Tentang Carissa, aku tidak ingin banyak membahasnya. Aku tahu perihal ia yang mencintaiku dan benar sudah sangat lama, tapi aku sungguh-sungguh tidak mempunyai perasaan apapun padanya. Aku hanya menganggapnya sebagai saudari saja, tidak lebih dan tidak pernah ada cinta di antara kami.

"I know". Jawabku singkat, aku sangat ingin beristirahat sebelum menghadiri Meeting.

****

"Senang bekerja sama dengan Anda" ucap salah satu Klien, kami berjebat tangan dan dilanjuti dengan beberapa Klien lainnya. Hari sudah menjelang malam, dan kurang lebih Satu jam kami mengadakan meeting. Sebenarnya aku belum semahir Ayahku dalam menjalankan Bisnis Investasi ini, tapi aku harus benar-benar belajar mulai sekarang.

"Terima kasih atas kerja samanya," kataku tersenyum.

"Kau tidak kalah hebat dari Ayahmu, caramu mengatur strategi pemasaran sama persis dengan Ayahmu."

"Tidak, Ayah saya jauh lebih hebat. Tapi saya sangat berterima kasih atas pujian Anda" kataku sedikit malu.

"Baiklah, semoga Project ini bisa mendatangkan keuntungan besar bagi kita semua" tuturnya. Aku hanya mengangguk mengiyakan, dalam hati semoga saja aku berhasil dalam Project ini dan membanggakan orang tuaku.

"Kalau begitu kami pamit"

"Mari saya antar" Para Klien hanya mengangguk, kami semua keluar dari ruang meeting lalu berjalan menuju lobby. Setelah mereka menuju Mobil masing-masing tak lupa saling memberi salam sebelum mereka pergi. Lalu aku masuk menuju ruang kerjaku, sangat melelahkan aku butuh istirahat sekarang. Sepertinya lagi-lagi aku harus tidur di kantor, Ansel yang ku suruh untuk mengambil Pil yang tertinggal di rumah sampai saat ini belum kembali.

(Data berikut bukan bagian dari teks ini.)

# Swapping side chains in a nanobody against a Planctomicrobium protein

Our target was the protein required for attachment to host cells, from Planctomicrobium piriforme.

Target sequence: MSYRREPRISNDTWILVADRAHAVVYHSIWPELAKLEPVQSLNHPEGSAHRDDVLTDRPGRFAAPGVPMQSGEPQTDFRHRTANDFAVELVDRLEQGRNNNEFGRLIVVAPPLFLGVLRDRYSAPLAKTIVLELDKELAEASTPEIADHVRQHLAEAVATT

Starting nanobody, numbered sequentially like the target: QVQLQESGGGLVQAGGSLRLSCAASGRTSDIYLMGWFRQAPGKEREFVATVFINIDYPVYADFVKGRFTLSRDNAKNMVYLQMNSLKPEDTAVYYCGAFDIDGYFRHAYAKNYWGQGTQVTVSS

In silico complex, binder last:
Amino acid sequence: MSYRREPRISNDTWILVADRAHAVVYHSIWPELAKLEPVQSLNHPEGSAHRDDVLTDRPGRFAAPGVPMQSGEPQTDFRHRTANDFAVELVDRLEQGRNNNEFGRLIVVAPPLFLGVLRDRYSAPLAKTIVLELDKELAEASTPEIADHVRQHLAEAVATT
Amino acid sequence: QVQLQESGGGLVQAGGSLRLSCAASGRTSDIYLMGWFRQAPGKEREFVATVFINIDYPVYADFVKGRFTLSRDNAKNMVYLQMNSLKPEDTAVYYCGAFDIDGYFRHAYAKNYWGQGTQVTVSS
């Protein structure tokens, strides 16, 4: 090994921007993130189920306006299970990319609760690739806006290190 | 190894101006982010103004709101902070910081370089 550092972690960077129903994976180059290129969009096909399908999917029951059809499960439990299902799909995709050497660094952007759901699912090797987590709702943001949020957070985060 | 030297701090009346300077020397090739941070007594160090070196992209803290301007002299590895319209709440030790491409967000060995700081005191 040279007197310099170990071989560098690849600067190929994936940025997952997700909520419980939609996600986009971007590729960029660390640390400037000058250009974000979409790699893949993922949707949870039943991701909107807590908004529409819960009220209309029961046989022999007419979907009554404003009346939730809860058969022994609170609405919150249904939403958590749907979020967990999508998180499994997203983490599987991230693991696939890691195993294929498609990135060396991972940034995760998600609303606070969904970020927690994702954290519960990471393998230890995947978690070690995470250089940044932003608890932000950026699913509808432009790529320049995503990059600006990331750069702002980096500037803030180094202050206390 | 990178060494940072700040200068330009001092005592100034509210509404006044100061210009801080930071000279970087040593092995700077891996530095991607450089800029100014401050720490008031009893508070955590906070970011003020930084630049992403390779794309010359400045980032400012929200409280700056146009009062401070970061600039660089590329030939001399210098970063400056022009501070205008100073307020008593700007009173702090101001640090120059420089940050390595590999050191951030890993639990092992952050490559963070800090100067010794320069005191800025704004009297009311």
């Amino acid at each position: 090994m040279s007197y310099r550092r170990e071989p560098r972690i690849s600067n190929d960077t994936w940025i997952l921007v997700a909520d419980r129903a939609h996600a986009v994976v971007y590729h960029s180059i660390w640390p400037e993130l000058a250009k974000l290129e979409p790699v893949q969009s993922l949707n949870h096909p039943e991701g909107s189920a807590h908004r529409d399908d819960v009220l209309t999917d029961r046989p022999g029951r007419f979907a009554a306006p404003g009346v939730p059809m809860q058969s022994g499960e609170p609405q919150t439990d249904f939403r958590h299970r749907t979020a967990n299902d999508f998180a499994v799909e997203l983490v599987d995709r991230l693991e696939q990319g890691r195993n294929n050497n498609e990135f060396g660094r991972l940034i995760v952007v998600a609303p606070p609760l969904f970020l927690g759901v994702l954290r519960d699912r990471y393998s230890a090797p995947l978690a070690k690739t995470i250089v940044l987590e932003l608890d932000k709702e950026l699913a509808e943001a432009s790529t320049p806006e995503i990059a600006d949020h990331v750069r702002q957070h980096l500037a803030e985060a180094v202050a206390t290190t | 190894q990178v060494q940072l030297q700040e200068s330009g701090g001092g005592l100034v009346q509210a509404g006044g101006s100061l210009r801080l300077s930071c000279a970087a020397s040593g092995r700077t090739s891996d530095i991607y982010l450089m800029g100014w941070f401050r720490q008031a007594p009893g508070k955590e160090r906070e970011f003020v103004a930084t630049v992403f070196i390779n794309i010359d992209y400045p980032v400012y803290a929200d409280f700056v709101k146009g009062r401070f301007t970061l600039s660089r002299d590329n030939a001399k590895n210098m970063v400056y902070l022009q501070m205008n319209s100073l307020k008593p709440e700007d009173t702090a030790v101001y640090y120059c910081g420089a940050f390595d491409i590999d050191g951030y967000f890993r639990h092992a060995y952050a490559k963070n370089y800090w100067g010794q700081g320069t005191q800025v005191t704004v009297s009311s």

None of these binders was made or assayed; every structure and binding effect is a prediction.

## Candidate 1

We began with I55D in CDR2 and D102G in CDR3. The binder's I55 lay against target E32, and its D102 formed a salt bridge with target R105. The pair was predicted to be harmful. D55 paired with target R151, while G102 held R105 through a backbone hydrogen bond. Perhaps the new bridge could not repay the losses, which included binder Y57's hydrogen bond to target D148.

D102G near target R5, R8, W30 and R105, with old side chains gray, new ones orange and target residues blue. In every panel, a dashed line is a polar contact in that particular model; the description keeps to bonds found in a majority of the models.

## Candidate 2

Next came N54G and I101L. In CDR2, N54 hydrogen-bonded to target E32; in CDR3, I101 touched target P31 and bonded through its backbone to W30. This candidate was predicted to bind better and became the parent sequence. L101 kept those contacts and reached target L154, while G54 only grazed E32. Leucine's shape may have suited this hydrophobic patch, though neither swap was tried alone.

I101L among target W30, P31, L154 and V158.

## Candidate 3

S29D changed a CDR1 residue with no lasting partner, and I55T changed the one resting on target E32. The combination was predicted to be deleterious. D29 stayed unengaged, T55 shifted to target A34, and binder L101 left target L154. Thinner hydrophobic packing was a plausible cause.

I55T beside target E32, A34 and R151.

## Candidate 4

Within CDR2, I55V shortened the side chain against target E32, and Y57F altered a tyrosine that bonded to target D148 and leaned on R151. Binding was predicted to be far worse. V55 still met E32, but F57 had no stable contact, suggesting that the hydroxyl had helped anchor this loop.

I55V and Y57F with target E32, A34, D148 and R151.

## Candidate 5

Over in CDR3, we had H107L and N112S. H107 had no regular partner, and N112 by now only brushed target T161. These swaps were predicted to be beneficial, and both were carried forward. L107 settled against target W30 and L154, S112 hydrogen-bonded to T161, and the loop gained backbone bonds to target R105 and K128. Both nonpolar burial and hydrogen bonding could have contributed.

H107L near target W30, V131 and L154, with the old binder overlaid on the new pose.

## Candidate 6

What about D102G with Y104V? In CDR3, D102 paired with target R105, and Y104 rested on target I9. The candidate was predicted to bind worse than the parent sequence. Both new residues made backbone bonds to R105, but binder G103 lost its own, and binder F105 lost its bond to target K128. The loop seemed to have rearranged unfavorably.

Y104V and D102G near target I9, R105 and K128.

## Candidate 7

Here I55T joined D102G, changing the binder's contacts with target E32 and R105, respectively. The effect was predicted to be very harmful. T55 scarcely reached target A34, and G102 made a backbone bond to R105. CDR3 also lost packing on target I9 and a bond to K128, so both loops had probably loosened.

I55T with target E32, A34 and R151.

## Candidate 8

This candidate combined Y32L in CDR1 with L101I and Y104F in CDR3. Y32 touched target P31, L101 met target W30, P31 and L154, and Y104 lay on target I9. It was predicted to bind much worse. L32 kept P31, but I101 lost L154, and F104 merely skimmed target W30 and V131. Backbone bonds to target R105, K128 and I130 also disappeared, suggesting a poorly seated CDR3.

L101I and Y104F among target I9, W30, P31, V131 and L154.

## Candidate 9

"Apa meeting-nya sudah selesai?" Suara itu membuatku terkejut, dengan keadaan ruang kerjaku yang gelap dan suara wanita yang tidak asing itu, Carissa. Untuk apa ia di sini, dan kapan ia sampai,? ya aku tahu ini pasti rencana Ansel.

"Kau membuatku terkejut." Ujarku santai, Carissa melangkah maju mendekatiku. Tepat di hadapanku ia menatapku dalam, tangannya meraih dasi yang kupakai lalu melepaskannya.

"I'm Sorry, kau pasti lelah." Kata Carissa dengan nada suara yang begitu perhatian.

"Aku bisa sendiri, terima kasih," ucapku sambil mengambil Dasi itu padanya, aku tahu maksud Carissa. Ia mencintaiku tapi tidak denganku, ia lebih tua dariku dan Carissa adalah mantan pacar Daniel saudaraku, bagaimana mungkin aku bisa menyukai Mantan saudaraku.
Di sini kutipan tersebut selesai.